== Problem to solve ==
Look below for the line with "Interviewer: What about"; begin the copy there and stop after the line with "Interviewer: How does S59→A fare?", keeping the text exact and the pictures out.

[Items from a dataset]
# # # #

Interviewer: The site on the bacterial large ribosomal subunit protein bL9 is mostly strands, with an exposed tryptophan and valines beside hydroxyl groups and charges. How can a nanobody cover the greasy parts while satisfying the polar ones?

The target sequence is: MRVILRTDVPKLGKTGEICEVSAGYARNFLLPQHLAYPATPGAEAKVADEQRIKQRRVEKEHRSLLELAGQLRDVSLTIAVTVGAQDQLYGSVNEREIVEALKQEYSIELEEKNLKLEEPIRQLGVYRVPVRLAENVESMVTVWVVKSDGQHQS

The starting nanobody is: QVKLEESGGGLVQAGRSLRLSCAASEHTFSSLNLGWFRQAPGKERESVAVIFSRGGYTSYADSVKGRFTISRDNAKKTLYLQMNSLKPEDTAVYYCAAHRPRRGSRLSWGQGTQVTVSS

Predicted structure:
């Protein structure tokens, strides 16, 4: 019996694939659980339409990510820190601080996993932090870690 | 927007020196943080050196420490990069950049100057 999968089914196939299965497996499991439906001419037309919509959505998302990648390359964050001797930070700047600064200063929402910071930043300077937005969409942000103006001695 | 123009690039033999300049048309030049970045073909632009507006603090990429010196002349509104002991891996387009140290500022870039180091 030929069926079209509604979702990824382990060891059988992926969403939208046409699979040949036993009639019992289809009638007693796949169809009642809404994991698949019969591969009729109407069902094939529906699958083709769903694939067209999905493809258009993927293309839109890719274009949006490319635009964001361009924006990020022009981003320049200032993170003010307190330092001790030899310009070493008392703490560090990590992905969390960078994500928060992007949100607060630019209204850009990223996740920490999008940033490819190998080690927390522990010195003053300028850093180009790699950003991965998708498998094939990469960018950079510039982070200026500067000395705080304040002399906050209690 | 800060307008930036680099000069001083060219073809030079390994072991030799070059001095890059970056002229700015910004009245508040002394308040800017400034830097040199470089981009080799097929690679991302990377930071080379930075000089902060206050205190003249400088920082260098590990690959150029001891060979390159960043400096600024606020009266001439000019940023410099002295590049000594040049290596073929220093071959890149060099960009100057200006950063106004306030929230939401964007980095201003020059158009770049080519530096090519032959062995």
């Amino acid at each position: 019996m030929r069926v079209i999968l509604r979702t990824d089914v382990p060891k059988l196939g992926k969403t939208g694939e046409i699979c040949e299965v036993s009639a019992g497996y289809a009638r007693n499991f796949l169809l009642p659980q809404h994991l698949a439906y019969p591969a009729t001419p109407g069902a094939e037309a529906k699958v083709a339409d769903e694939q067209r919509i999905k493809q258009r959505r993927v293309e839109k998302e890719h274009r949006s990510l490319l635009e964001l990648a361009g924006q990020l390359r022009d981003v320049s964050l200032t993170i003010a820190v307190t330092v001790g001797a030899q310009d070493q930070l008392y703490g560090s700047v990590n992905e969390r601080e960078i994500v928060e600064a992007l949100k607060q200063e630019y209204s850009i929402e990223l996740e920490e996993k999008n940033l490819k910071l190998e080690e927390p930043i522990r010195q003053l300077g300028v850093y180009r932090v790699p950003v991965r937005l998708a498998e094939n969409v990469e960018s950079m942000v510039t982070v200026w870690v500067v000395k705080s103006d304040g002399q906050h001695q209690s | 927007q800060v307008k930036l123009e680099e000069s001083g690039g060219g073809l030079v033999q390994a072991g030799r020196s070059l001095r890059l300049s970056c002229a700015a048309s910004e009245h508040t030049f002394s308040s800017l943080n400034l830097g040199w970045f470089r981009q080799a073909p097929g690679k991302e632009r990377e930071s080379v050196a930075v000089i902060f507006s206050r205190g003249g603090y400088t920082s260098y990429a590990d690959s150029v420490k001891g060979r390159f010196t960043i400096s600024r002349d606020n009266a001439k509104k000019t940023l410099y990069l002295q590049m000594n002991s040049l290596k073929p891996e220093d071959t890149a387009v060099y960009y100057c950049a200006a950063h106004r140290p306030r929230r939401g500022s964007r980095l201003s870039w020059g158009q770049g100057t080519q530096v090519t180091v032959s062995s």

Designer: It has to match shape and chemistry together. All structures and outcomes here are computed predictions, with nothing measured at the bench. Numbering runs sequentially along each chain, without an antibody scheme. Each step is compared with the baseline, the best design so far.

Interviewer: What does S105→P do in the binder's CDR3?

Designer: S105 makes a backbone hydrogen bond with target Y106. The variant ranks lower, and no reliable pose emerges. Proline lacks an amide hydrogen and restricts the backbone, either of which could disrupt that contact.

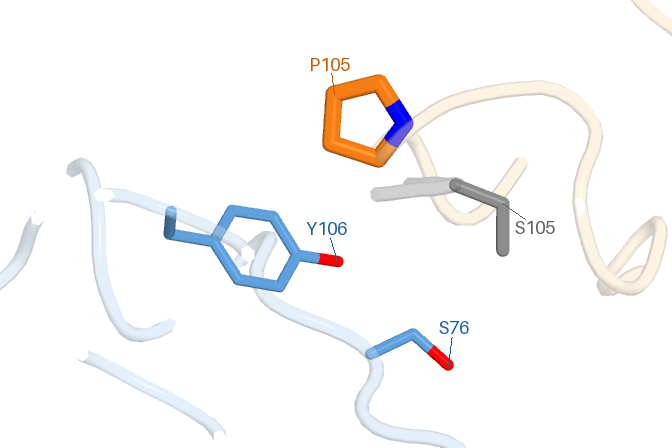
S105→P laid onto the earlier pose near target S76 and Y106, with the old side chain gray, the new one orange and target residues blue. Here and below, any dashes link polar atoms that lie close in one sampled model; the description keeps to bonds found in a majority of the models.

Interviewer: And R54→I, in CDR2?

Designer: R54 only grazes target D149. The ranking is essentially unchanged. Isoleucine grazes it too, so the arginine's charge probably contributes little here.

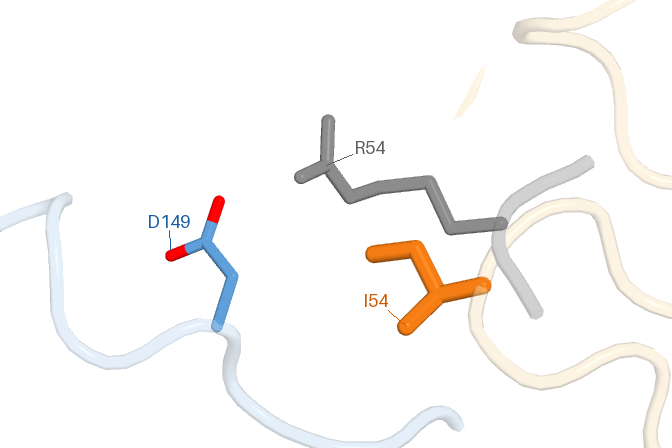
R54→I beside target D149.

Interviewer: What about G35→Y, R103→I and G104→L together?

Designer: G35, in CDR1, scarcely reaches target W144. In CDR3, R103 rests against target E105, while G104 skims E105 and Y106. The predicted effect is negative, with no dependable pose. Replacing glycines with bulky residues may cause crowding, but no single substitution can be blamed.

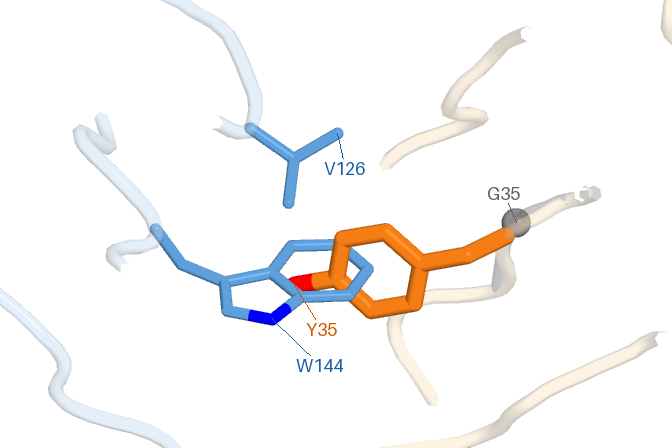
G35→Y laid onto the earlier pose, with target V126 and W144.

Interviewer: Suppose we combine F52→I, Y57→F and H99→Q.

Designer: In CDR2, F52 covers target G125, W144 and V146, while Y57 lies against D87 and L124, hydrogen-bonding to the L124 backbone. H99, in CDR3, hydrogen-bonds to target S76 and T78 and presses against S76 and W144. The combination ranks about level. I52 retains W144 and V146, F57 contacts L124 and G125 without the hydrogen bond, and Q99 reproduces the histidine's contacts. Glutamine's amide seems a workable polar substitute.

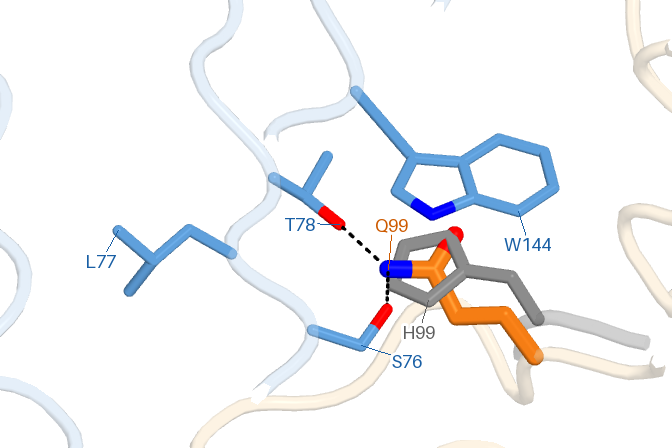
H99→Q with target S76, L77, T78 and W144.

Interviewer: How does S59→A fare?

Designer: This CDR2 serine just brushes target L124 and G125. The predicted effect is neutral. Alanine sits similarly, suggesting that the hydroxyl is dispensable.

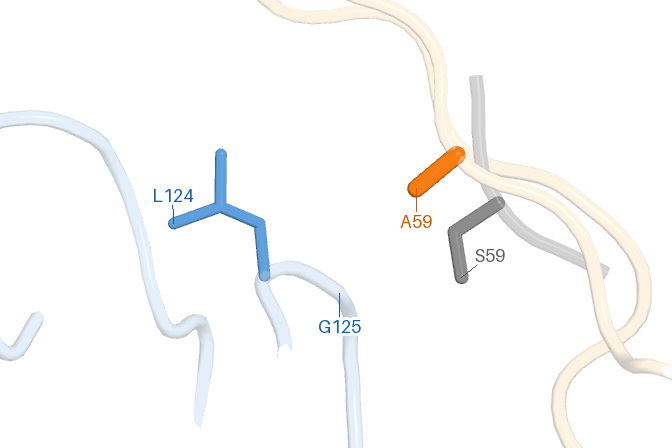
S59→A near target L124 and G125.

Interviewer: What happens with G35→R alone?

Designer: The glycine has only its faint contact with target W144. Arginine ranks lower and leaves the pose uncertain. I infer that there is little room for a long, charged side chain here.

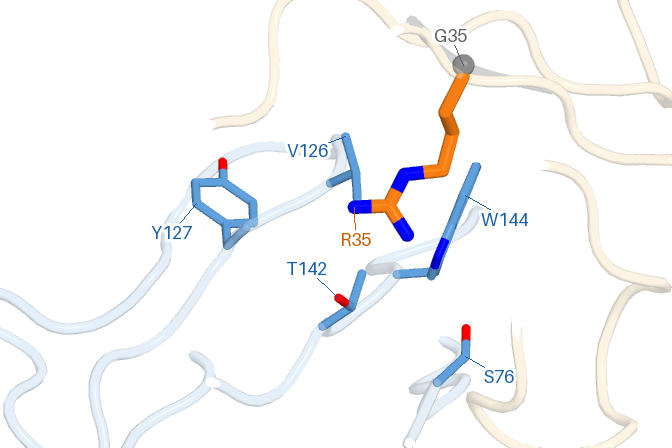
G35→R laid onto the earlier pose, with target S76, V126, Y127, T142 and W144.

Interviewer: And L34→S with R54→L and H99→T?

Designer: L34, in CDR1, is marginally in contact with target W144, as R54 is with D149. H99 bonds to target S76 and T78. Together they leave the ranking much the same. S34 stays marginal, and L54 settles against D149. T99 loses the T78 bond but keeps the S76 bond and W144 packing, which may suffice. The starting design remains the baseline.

# # # #

== Answer for the task ==
Interviewer: What about G35→Y, R103→I and G104→L together?

Designer: G35, in CDR1, scarcely reaches target W144. In CDR3, R103 rests against target E105, while G104 skims E105 and Y106. The predicted effect is negative, with no dependable pose. Replacing glycines with bulky residues may cause crowding, but no single substitution can be blamed.

G35→Y laid onto the earlier pose, with target V126 and W144.

Interviewer: Suppose we combine F52→I, Y57→F and H99→Q.

Designer: In CDR2, F52 covers target G125, W144 and V146, while Y57 lies against D87 and L124, hydrogen-bonding to the L124 backbone. H99, in CDR3, hydrogen-bonds to target S76 and T78 and presses against S76 and W144. The combination ranks about level. I52 retains W144 and V146, F57 contacts L124 and G125 without the hydrogen bond, and Q99 reproduces the histidine's contacts. Glutamine's amide seems a workable polar substitute.

H99→Q with target S76, L77, T78 and W144.

Interviewer: How does S59→A fare?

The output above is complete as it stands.